**REQUIRED WORK:** Retype every entry word for word. Omit the pictures.

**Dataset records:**
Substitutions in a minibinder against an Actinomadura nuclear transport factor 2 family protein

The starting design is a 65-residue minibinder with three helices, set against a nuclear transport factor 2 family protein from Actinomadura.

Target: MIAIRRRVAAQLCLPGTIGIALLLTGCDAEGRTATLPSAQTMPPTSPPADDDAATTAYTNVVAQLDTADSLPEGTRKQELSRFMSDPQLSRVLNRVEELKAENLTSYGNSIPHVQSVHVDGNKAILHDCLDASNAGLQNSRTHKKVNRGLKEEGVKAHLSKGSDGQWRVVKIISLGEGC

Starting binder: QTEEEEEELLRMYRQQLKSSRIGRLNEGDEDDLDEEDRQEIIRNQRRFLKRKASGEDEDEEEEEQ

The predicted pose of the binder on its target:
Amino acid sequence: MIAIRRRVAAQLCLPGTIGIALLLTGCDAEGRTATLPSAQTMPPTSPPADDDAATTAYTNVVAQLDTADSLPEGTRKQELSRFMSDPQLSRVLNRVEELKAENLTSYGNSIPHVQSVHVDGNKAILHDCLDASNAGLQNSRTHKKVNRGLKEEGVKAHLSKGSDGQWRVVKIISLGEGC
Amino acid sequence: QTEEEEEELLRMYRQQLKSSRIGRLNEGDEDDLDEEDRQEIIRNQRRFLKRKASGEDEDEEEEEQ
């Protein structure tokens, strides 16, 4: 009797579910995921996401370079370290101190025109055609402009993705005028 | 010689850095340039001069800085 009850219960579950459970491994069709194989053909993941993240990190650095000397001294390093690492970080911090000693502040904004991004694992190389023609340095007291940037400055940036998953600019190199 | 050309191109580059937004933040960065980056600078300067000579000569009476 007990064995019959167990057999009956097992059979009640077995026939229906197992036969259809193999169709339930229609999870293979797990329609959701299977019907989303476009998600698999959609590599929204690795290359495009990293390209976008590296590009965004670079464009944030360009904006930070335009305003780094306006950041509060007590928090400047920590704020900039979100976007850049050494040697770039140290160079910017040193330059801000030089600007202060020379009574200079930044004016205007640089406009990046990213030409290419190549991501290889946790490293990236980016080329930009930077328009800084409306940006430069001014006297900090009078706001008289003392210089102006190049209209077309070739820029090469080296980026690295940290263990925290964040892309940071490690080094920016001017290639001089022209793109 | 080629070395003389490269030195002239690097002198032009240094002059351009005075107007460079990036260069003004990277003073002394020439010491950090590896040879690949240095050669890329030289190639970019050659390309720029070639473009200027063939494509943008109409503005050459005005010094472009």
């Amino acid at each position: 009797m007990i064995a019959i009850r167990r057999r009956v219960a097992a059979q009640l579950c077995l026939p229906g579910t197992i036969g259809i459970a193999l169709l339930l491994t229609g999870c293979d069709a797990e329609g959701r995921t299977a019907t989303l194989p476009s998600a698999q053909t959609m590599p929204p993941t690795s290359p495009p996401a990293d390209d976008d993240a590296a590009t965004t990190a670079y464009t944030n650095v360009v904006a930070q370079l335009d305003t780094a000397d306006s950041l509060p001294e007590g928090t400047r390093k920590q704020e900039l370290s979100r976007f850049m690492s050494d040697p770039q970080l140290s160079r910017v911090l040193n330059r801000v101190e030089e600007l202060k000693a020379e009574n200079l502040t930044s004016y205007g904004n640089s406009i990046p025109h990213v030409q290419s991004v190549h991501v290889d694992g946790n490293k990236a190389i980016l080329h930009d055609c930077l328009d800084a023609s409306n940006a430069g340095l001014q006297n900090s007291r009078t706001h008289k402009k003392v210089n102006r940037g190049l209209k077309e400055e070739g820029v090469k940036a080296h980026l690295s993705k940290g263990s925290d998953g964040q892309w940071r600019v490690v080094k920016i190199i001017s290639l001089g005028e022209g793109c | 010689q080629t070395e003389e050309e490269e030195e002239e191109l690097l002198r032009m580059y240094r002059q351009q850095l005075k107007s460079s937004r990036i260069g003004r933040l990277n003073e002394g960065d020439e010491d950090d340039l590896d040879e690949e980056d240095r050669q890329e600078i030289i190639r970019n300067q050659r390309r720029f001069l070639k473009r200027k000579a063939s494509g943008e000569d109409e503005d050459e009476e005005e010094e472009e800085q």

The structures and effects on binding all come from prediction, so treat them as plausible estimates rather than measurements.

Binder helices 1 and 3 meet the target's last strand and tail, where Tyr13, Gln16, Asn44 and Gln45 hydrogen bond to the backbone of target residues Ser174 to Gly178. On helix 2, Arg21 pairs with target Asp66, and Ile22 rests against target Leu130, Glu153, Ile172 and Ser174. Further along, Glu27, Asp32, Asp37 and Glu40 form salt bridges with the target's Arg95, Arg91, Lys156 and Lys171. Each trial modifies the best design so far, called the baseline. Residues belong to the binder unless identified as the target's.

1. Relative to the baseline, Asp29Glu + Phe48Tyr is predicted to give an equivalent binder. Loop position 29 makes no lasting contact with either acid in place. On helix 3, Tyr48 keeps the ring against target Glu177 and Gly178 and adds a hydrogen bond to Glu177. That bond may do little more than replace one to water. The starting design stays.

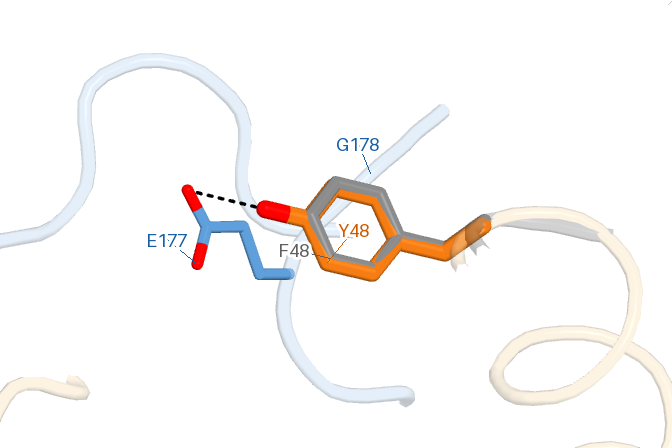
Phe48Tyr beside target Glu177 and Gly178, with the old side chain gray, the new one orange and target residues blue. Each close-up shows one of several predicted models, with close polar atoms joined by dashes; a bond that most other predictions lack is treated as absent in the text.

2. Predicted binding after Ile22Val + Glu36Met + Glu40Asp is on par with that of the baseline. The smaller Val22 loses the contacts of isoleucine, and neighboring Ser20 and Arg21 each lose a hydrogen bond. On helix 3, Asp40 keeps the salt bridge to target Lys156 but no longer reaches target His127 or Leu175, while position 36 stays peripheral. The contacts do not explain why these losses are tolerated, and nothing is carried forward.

**ANSWER BELOW:**
Substitutions in a minibinder against an Actinomadura nuclear transport factor 2 family protein

The starting design is a 65-residue minibinder with three helices, set against a nuclear transport factor 2 family protein from Actinomadura.

Target: MIAIRRRVAAQLCLPGTIGIALLLTGCDAEGRTATLPSAQTMPPTSPPADDDAATTAYTNVVAQLDTADSLPEGTRKQELSRFMSDPQLSRVLNRVEELKAENLTSYGNSIPHVQSVHVDGNKAILHDCLDASNAGLQNSRTHKKVNRGLKEEGVKAHLSKGSDGQWRVVKIISLGEGC

Starting binder: QTEEEEEELLRMYRQQLKSSRIGRLNEGDEDDLDEEDRQEIIRNQRRFLKRKASGEDEDEEEEEQ

The predicted pose of the binder on its target:
Amino acid sequence: MIAIRRRVAAQLCLPGTIGIALLLTGCDAEGRTATLPSAQTMPPTSPPADDDAATTAYTNVVAQLDTADSLPEGTRKQELSRFMSDPQLSRVLNRVEELKAENLTSYGNSIPHVQSVHVDGNKAILHDCLDASNAGLQNSRTHKKVNRGLKEEGVKAHLSKGSDGQWRVVKIISLGEGC
Amino acid sequence: QTEEEEEELLRMYRQQLKSSRIGRLNEGDEDDLDEEDRQEIIRNQRRFLKRKASGEDEDEEEEEQ
């Protein structure tokens, strides 16, 4: 009797579910995921996401370079370290101190025109055609402009993705005028 | 010689850095340039001069800085 009850219960579950459970491994069709194989053909993941993240990190650095000397001294390093690492970080911090000693502040904004991004694992190389023609340095007291940037400055940036998953600019190199 | 050309191109580059937004933040960065980056600078300067000579000569009476 007990064995019959167990057999009956097992059979009640077995026939229906197992036969259809193999169709339930229609999870293979797990329609959701299977019907989303476009998600698999959609590599929204690795290359495009990293390209976008590296590009965004670079464009944030360009904006930070335009305003780094306006950041509060007590928090400047920590704020900039979100976007850049050494040697770039140290160079910017040193330059801000030089600007202060020379009574200079930044004016205007640089406009990046990213030409290419190549991501290889946790490293990236980016080329930009930077328009800084409306940006430069001014006297900090009078706001008289003392210089102006190049209209077309070739820029090469080296980026690295940290263990925290964040892309940071490690080094920016001017290639001089022209793109 | 080629070395003389490269030195002239690097002198032009240094002059351009005075107007460079990036260069003004990277003073002394020439010491950090590896040879690949240095050669890329030289190639970019050659390309720029070639473009200027063939494509943008109409503005050459005005010094472009």
């Amino acid at each position: 009797m007990i064995a019959i009850r167990r057999r009956v219960a097992a059979q009640l579950c077995l026939p229906g579910t197992i036969g259809i459970a193999l169709l339930l491994t229609g999870c293979d069709a797990e329609g959701r995921t299977a019907t989303l194989p476009s998600a698999q053909t959609m590599p929204p993941t690795s290359p495009p996401a990293d390209d976008d993240a590296a590009t965004t990190a670079y464009t944030n650095v360009v904006a930070q370079l335009d305003t780094a000397d306006s950041l509060p001294e007590g928090t400047r390093k920590q704020e900039l370290s979100r976007f850049m690492s050494d040697p770039q970080l140290s160079r910017v911090l040193n330059r801000v101190e030089e600007l202060k000693a020379e009574n200079l502040t930044s004016y205007g904004n640089s406009i990046p025109h990213v030409q290419s991004v190549h991501v290889d694992g946790n490293k990236a190389i980016l080329h930009d055609c930077l328009d800084a023609s409306n940006a430069g340095l001014q006297n900090s007291r009078t706001h008289k402009k003392v210089n102006r940037g190049l209209k077309e400055e070739g820029v090469k940036a080296h980026l690295s993705k940290g263990s925290d998953g964040q892309w940071r600019v490690v080094k920016i190199i001017s290639l001089g005028e022209g793109c | 010689q080629t070395e003389e050309e490269e030195e002239e191109l690097l002198r032009m580059y240094r002059q351009q850095l005075k107007s460079s937004r990036i260069g003004r933040l990277n003073e002394g960065d020439e010491d950090d340039l590896d040879e690949e980056d240095r050669q890329e600078i030289i190639r970019n300067q050659r390309r720029f001069l070639k473009r200027k000579a063939s494509g943008e000569d109409e503005d050459e009476e005005e010094e472009e800085q």

The structures and effects on binding all come from prediction, so treat them as plausible estimates rather than measurements.

Binder helices 1 and 3 meet the target's last strand and tail, where Tyr13, Gln16, Asn44 and Gln45 hydrogen bond to the backbone of target residues Ser174 to Gly178. On helix 2, Arg21 pairs with target Asp66, and Ile22 rests against target Leu130, Glu153, Ile172 and Ser174. Further along, Glu27, Asp32, Asp37 and Glu40 form salt bridges with the target's Arg95, Arg91, Lys156 and Lys171. Each trial modifies the best design so far, called the baseline. Residues belong to the binder unless identified as the target's.

1. Relative to the baseline, Asp29Glu + Phe48Tyr is predicted to give an equivalent binder. Loop position 29 makes no lasting contact with either acid in place. On helix 3, Tyr48 keeps the ring against target Glu177 and Gly178 and adds a hydrogen bond to Glu177. That bond may do little more than replace one to water. The starting design stays.

Phe48Tyr beside target Glu177 and Gly178, with the old side chain gray, the new one orange and target residues blue. Each close-up shows one of several predicted models, with close polar atoms joined by dashes; a bond that most other predictions lack is treated as absent in the text.

2. Predicted binding after Ile22Val + Glu36Met + Glu40Asp is on par with that of the baseline. The smaller Val22 loses the contacts of isoleucine, and neighboring Ser20 and Arg21 each lose a hydrogen bond. On helix 3, Asp40 keeps the salt bridge to target Lys156 but no longer reaches target His127 or Leu175, while position 36 stays peripheral. The contacts do not explain why these losses are tolerated, and nothing is carried forward.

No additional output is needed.